Slimming for my children
Hi guys.
just not sure where to go from here really....

in short.

I have never gotten on with my dad. He is an evil nasty person and hima nd my mum finally split up 4 years ago.

They split the day after me and my husband moved in together and then when we got married i didnt want him to come but i invited him to keep the piece and wish i hadnt as he sat with a sour face all day.
His sisters get involved all the time nad tell me i should be the bigger person etc but i cant have any compassion for him theres so much water under the brideg and the only reason i have any contact with him is cos i do actually like my aunts and his side of the family.

It was my sons first birthday on nye and he was invited they werent as they are his great aunts and my son has 11 aunts and uncles who were comeing and we just didnt have the room.
When I called my dad on my sons birthday he went on about how he hadnt been there and how it would be lovely as none of my sons aunts and uncles were invited, they werent invted cos i didnt have the space.

So i emailed my aunt and she basically sent a long email back saying that i was out of order i should put myself in my dads shoes and he is hurt and blah blah.

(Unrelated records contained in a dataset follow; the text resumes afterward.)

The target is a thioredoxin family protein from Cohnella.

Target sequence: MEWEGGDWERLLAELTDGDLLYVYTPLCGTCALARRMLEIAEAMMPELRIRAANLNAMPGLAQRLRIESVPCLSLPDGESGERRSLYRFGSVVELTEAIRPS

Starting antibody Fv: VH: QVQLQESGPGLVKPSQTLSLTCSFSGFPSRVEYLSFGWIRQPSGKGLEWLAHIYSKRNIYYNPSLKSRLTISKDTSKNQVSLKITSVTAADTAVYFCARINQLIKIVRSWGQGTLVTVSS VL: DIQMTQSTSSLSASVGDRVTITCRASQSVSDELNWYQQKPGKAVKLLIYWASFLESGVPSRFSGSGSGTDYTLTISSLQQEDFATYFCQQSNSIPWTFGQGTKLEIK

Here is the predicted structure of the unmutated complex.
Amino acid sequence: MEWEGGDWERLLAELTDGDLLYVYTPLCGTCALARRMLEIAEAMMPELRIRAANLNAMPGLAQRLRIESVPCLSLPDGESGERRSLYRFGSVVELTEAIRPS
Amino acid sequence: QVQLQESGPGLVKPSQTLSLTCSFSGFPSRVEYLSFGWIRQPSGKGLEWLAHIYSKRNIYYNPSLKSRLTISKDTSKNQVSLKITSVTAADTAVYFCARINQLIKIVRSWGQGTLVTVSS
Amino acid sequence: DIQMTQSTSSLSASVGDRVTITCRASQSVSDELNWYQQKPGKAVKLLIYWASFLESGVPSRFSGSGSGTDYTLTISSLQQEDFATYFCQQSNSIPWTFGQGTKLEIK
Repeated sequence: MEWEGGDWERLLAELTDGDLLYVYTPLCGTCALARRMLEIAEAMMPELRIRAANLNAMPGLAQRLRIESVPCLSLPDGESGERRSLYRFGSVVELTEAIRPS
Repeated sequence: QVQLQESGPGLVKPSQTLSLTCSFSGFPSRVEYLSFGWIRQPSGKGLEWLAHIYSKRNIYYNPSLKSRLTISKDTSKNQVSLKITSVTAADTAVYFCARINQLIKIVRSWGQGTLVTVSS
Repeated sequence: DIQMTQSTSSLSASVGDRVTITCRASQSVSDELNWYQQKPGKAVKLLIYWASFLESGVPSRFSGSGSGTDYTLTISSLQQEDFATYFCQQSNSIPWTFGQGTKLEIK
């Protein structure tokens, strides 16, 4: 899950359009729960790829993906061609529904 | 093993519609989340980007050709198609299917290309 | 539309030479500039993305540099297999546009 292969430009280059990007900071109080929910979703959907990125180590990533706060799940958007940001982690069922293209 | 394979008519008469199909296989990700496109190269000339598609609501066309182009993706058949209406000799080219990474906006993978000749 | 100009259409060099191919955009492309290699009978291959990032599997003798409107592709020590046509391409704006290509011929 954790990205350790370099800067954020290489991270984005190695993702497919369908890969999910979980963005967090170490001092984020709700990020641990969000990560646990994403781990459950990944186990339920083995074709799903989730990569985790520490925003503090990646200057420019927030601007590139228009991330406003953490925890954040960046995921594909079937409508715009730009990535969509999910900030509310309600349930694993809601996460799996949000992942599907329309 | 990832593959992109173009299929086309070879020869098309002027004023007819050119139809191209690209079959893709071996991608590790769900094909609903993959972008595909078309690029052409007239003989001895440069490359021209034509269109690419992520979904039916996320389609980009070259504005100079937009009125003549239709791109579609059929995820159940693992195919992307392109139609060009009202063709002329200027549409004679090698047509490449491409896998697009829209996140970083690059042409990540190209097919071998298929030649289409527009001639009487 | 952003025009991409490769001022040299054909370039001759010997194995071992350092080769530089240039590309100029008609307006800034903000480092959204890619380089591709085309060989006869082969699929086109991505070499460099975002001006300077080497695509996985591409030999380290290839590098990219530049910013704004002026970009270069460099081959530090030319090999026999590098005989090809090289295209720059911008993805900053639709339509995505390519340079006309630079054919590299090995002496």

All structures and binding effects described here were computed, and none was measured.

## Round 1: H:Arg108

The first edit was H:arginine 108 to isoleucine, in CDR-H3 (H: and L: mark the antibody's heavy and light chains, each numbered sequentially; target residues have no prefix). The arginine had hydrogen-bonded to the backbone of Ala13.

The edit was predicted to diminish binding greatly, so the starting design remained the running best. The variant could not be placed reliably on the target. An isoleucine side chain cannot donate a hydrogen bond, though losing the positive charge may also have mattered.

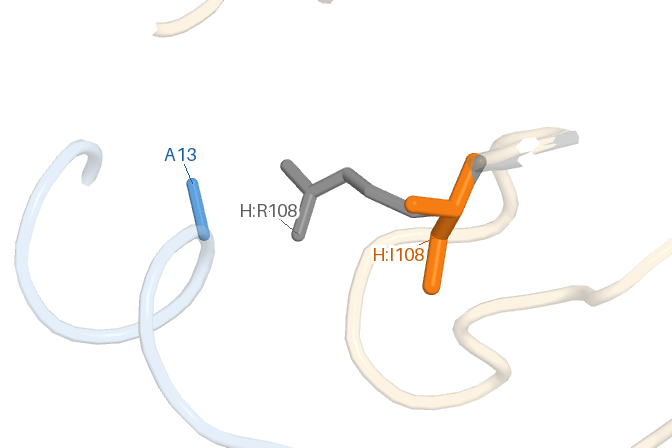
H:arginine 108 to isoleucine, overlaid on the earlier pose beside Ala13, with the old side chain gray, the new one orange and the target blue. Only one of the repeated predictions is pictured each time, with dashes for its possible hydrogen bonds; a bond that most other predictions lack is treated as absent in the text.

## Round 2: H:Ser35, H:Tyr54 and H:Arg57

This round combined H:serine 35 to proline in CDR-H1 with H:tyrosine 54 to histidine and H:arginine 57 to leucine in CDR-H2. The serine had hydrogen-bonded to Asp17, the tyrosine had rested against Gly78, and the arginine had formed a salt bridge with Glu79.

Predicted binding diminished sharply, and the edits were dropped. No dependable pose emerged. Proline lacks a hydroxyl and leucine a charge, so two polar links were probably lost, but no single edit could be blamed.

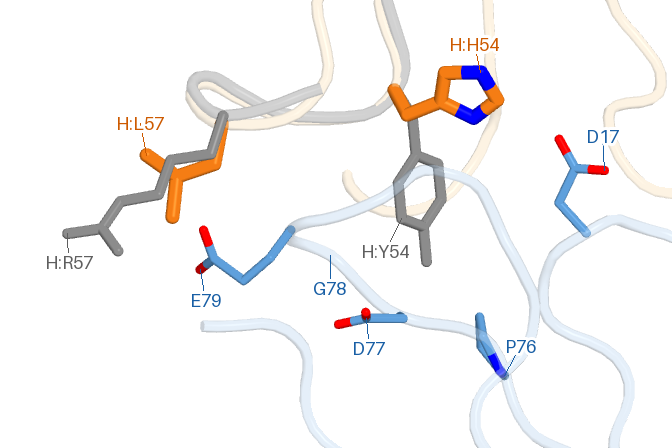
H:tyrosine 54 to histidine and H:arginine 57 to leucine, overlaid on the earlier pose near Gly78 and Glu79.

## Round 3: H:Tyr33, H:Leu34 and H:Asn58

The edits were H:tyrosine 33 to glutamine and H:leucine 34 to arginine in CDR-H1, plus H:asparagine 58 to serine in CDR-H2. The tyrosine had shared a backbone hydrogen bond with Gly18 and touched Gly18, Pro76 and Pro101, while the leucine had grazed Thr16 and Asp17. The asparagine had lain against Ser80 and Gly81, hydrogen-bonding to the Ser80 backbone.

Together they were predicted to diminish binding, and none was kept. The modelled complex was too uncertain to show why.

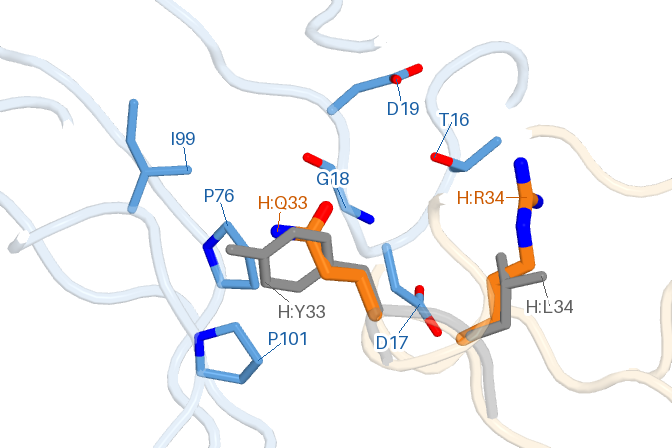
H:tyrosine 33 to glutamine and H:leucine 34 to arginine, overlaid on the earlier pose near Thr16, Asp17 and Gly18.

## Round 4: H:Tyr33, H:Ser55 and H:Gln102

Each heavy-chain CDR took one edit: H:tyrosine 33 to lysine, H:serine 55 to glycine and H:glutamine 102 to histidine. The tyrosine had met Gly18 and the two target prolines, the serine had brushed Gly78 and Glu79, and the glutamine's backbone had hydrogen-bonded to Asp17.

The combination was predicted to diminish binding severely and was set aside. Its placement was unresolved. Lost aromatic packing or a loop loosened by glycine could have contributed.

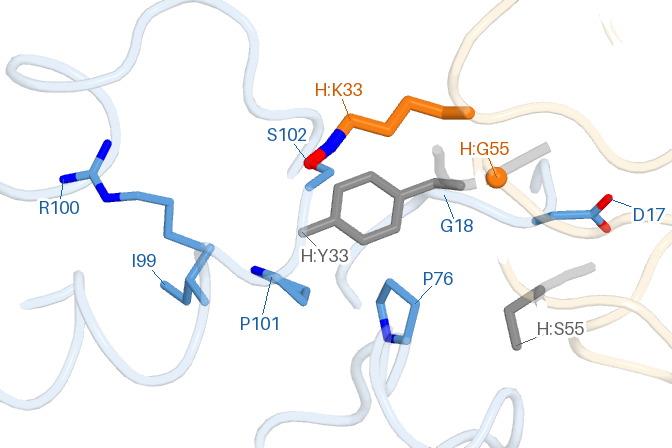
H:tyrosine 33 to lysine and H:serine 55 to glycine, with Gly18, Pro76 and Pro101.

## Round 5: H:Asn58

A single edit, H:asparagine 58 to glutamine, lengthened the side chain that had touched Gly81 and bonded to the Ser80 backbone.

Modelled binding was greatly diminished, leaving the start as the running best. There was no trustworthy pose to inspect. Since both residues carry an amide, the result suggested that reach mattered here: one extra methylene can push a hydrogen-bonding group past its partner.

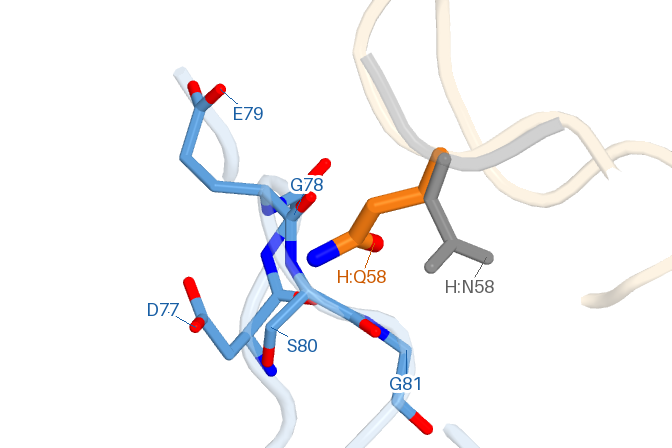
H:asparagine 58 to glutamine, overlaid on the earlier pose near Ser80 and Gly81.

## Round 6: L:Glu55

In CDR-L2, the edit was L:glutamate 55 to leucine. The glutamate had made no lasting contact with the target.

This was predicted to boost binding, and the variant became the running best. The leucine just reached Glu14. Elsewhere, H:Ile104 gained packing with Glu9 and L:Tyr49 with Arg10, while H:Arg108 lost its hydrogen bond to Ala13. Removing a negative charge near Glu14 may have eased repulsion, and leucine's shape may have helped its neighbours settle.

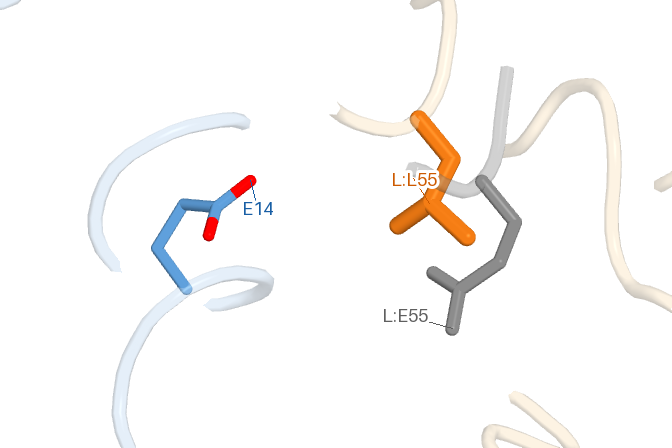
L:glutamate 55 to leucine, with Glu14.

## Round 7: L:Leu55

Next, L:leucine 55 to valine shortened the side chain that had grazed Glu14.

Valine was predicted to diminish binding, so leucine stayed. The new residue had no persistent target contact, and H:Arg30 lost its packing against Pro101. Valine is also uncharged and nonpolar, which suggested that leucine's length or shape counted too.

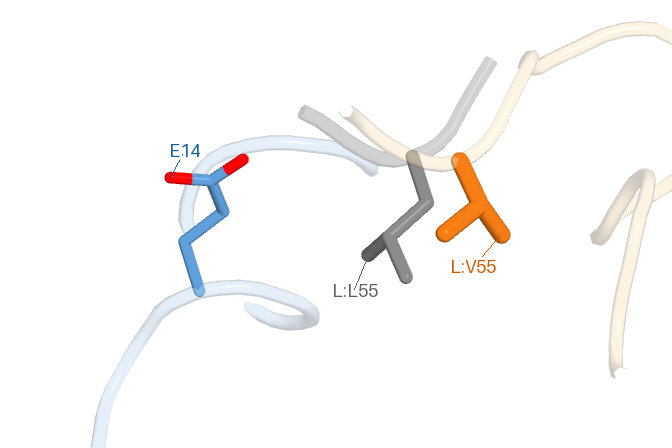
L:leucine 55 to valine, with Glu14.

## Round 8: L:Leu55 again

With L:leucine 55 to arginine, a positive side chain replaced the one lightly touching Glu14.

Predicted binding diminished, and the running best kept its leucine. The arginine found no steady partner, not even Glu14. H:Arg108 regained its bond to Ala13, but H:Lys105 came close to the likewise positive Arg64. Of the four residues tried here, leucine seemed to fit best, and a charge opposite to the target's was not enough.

He is an evil bitter and twisted lying old man. and i am seriously thinking of cutting all ties with him and his family just so i can get on with mine but then i will miss certain memebers of my family but i just cant deal with him in my life anymore.

I dunno what to do.

Anyone else in a similar situation?
 
I have, at varying times, severed ties with both my parents. With my mother, I felt as though she was very manipulative and was having a really bad effect on my own feelings of self-worth. Nothing I ever did felt like it was good enough, and she made a number of decisions that I as a parent could not have ever condoned or made. It started to really eat away at me and I couldnt cope any more.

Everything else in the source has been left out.